就在这时,温宣鱼轻轻开口了:“万大人,请您松开。”
万淼的声音很低很低:“只要再给我一点时间。”只要彻底掌握了兵权,在万家有足够强大的话语权,那时候便一切都会不一样。她和权利,他都想要。
孟沛伸手按住腰间,习武之人腰间通常配了软剑。
银光在烛火中闪烁,万淼道:“我的身份不同,很多事情不能随心所欲,但我……”
温宣鱼伸手按住了孟沛的手,孟沛看了她一眼,她沉默着越过了他的手,按住了剑柄,忽的利落拔出,长剑一出,削铁如泥的利刃一瞬间划开了被踩住的那一片喜服裙摆。如同前尘往事的割裂,毫不犹豫。

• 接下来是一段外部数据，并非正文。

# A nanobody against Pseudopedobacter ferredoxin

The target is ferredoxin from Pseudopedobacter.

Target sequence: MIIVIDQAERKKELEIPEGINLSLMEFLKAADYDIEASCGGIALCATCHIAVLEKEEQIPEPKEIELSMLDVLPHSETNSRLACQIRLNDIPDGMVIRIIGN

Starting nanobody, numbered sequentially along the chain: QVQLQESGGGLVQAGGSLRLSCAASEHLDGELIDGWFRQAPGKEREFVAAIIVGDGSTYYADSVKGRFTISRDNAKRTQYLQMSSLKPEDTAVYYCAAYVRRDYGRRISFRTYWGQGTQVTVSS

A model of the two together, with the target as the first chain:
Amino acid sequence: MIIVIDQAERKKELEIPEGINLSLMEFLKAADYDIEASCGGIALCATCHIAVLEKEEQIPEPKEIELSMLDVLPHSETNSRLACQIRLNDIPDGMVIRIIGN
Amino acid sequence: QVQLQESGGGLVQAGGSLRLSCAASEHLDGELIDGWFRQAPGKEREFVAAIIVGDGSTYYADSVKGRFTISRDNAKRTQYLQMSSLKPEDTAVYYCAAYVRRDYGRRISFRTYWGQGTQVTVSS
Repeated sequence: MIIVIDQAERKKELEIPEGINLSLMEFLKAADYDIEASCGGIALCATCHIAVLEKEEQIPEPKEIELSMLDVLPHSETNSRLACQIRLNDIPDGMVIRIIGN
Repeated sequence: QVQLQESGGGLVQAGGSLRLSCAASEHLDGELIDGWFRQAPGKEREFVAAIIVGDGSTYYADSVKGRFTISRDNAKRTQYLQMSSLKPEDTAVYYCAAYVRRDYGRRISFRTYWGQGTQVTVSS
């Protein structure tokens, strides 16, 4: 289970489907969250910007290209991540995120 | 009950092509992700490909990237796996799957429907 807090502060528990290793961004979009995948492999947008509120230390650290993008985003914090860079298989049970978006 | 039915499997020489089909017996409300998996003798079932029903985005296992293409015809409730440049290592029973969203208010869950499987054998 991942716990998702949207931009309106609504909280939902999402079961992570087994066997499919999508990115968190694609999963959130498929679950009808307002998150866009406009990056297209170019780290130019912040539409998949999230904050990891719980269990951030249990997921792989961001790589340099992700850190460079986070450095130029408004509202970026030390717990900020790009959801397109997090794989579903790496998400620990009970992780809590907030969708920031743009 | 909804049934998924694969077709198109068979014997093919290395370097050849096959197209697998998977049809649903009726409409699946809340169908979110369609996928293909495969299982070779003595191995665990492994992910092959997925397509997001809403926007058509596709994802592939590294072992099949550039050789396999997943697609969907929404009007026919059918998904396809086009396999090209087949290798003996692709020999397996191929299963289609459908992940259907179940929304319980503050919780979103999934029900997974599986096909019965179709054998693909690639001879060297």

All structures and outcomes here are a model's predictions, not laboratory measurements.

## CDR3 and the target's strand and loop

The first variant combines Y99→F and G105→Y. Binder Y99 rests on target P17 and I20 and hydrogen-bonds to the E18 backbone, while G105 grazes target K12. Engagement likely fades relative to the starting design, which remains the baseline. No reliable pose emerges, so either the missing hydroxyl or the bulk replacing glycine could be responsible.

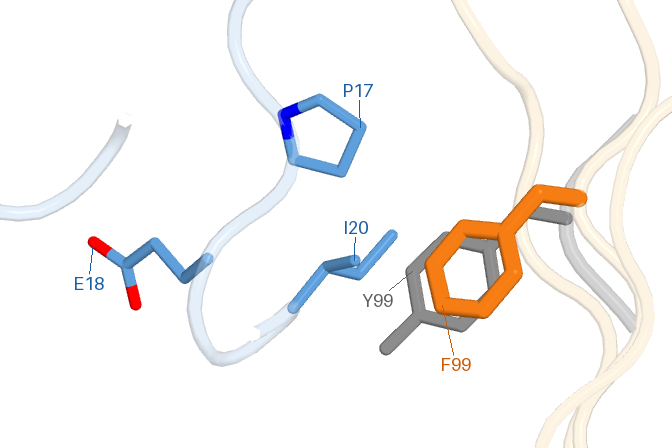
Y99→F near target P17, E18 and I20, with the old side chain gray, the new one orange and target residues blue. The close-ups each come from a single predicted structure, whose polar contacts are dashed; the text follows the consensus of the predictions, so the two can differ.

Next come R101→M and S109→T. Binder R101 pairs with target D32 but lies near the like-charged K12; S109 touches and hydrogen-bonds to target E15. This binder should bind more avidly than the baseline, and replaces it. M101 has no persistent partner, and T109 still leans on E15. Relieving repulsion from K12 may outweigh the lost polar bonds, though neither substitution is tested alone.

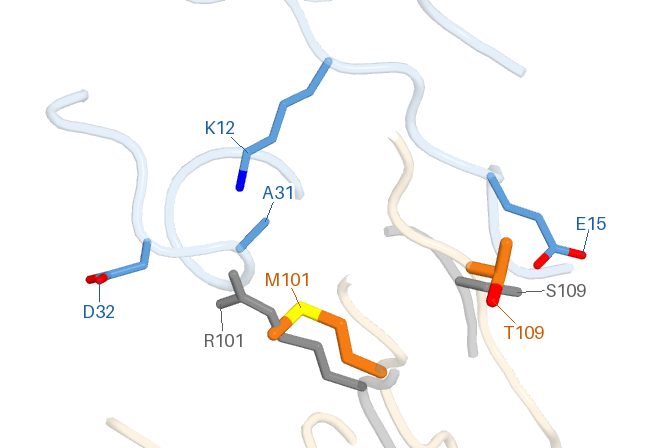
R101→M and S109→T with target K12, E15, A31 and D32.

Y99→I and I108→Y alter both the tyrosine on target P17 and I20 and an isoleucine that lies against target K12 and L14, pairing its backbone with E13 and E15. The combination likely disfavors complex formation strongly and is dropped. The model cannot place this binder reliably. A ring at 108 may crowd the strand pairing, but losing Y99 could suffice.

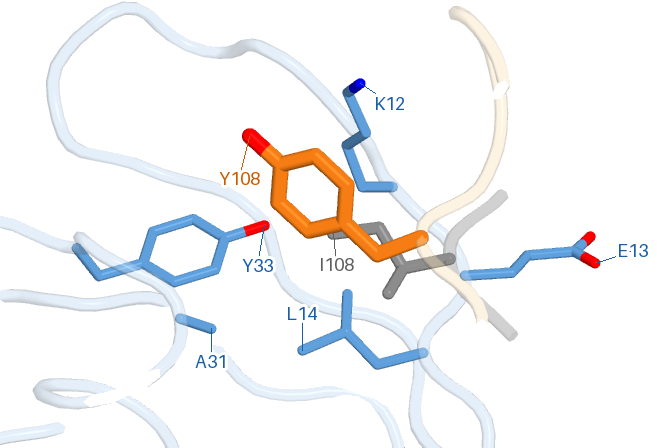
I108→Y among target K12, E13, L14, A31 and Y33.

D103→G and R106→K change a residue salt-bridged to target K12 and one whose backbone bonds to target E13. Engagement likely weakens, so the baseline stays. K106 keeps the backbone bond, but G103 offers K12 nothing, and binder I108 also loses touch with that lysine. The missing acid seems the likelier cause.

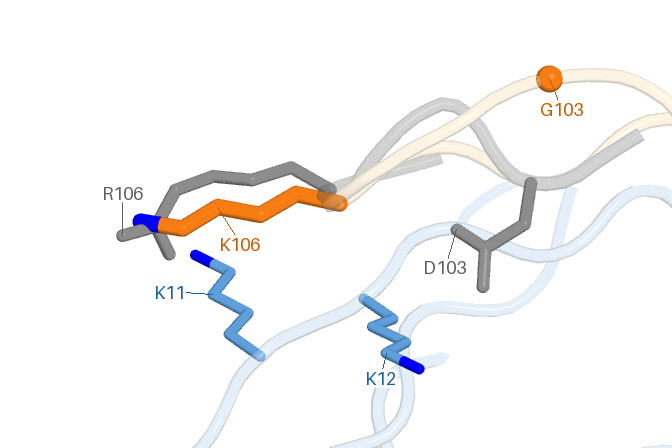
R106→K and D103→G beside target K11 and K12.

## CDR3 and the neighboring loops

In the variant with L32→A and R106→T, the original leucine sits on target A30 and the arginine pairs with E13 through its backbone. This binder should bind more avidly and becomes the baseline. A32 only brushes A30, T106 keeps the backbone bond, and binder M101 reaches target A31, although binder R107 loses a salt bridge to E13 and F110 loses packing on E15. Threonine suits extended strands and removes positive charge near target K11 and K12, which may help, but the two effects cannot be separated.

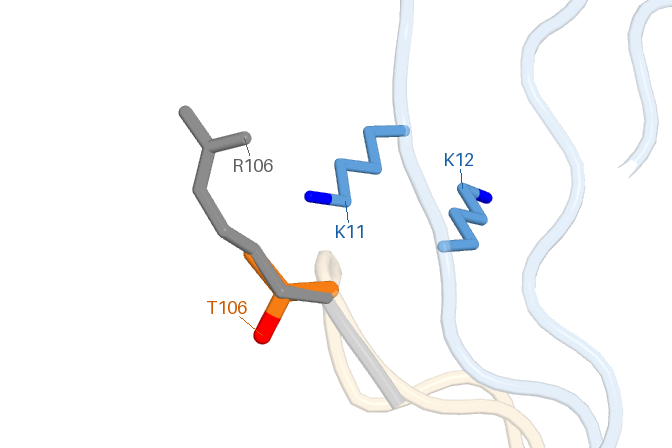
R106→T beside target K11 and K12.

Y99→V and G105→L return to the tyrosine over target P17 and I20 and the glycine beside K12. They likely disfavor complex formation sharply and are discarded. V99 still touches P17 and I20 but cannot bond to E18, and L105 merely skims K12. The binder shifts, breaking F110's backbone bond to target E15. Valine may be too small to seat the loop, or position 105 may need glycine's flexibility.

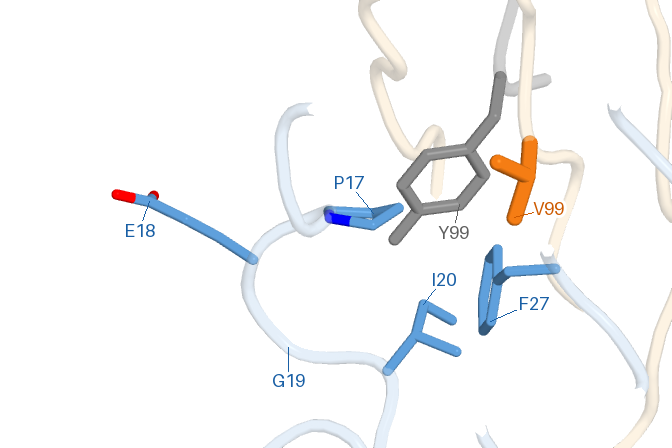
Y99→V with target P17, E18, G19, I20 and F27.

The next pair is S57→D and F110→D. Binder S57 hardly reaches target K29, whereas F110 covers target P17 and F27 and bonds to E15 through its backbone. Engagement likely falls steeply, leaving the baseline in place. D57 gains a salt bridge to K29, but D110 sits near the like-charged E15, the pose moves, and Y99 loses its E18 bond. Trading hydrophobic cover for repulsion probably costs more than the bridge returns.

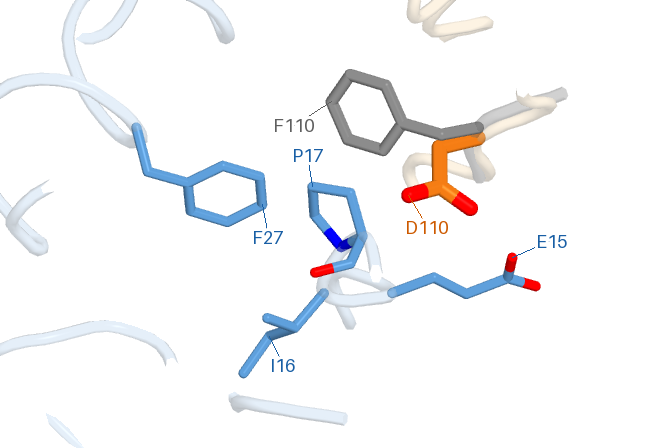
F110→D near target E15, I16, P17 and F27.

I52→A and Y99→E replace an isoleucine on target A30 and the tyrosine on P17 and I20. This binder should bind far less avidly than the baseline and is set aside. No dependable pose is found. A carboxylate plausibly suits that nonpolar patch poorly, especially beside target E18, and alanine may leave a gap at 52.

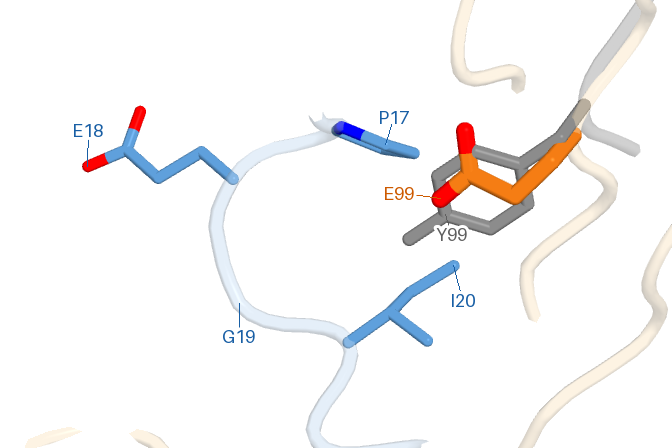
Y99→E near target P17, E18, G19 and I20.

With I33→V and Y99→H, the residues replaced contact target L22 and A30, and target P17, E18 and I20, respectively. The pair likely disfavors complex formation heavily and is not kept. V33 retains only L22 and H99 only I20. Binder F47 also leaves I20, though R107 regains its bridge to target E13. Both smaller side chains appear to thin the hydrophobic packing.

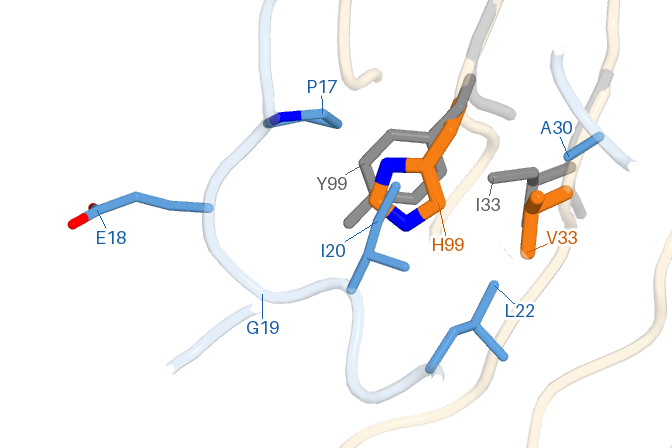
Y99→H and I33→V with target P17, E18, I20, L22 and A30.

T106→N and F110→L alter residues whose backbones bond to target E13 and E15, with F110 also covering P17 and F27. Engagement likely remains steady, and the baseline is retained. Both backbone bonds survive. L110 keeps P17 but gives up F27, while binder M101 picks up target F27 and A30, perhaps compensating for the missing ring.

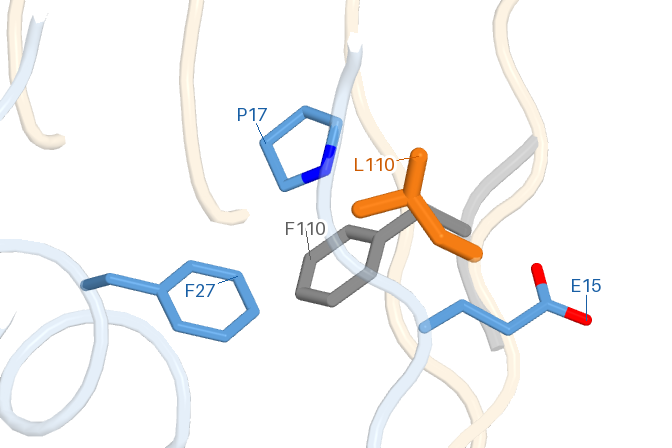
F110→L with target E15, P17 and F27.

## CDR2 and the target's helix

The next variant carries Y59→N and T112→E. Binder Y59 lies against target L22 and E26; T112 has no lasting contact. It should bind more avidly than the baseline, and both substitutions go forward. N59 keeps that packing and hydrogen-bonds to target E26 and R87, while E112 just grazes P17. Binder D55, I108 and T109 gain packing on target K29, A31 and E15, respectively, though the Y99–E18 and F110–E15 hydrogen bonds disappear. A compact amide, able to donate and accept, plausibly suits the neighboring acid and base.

她的长袖如风,一剑之下,衣衫飘动,连同头上的喜帕微颤。
而就在这时,不远处的天际轰然一声,炫丽的烟花轰然炸裂,这是今日宫宴后的例行表演。
在若隐若现的烟花光芒中,万淼终于看清了眼前的少女这一世那双从未正视过自己的眼睛。
平静,沉默,忍耐,以及愤怒。独独没有任何眷恋。
和上一世,一模一样。
第70章第70章
温宣鱼冷冷说:“万淼。你疯了。”
上一次温宣鱼这么说,是在莱城外那个农家院路的地下密室里,她还说过她已经和别的男人成亲了,抱歉他的厚爱。
上一次,她骗了他。
有第一次,就有第二次。这一次她的成亲是否也是一个骗局?
他看着她,寻找哪怕只是百分之一的可能。
也想到了上一次他曾经对她的蛊惑。那时候,他用孟沛的安危作为诱饵,等着她来求他。
她本来已经动容,甚至向他伸出了手,但在他握住前的那一刻,孟沛竟然赶到了。
每一次,这个男人仿佛提前掌握了先机和预判,总是快他一步。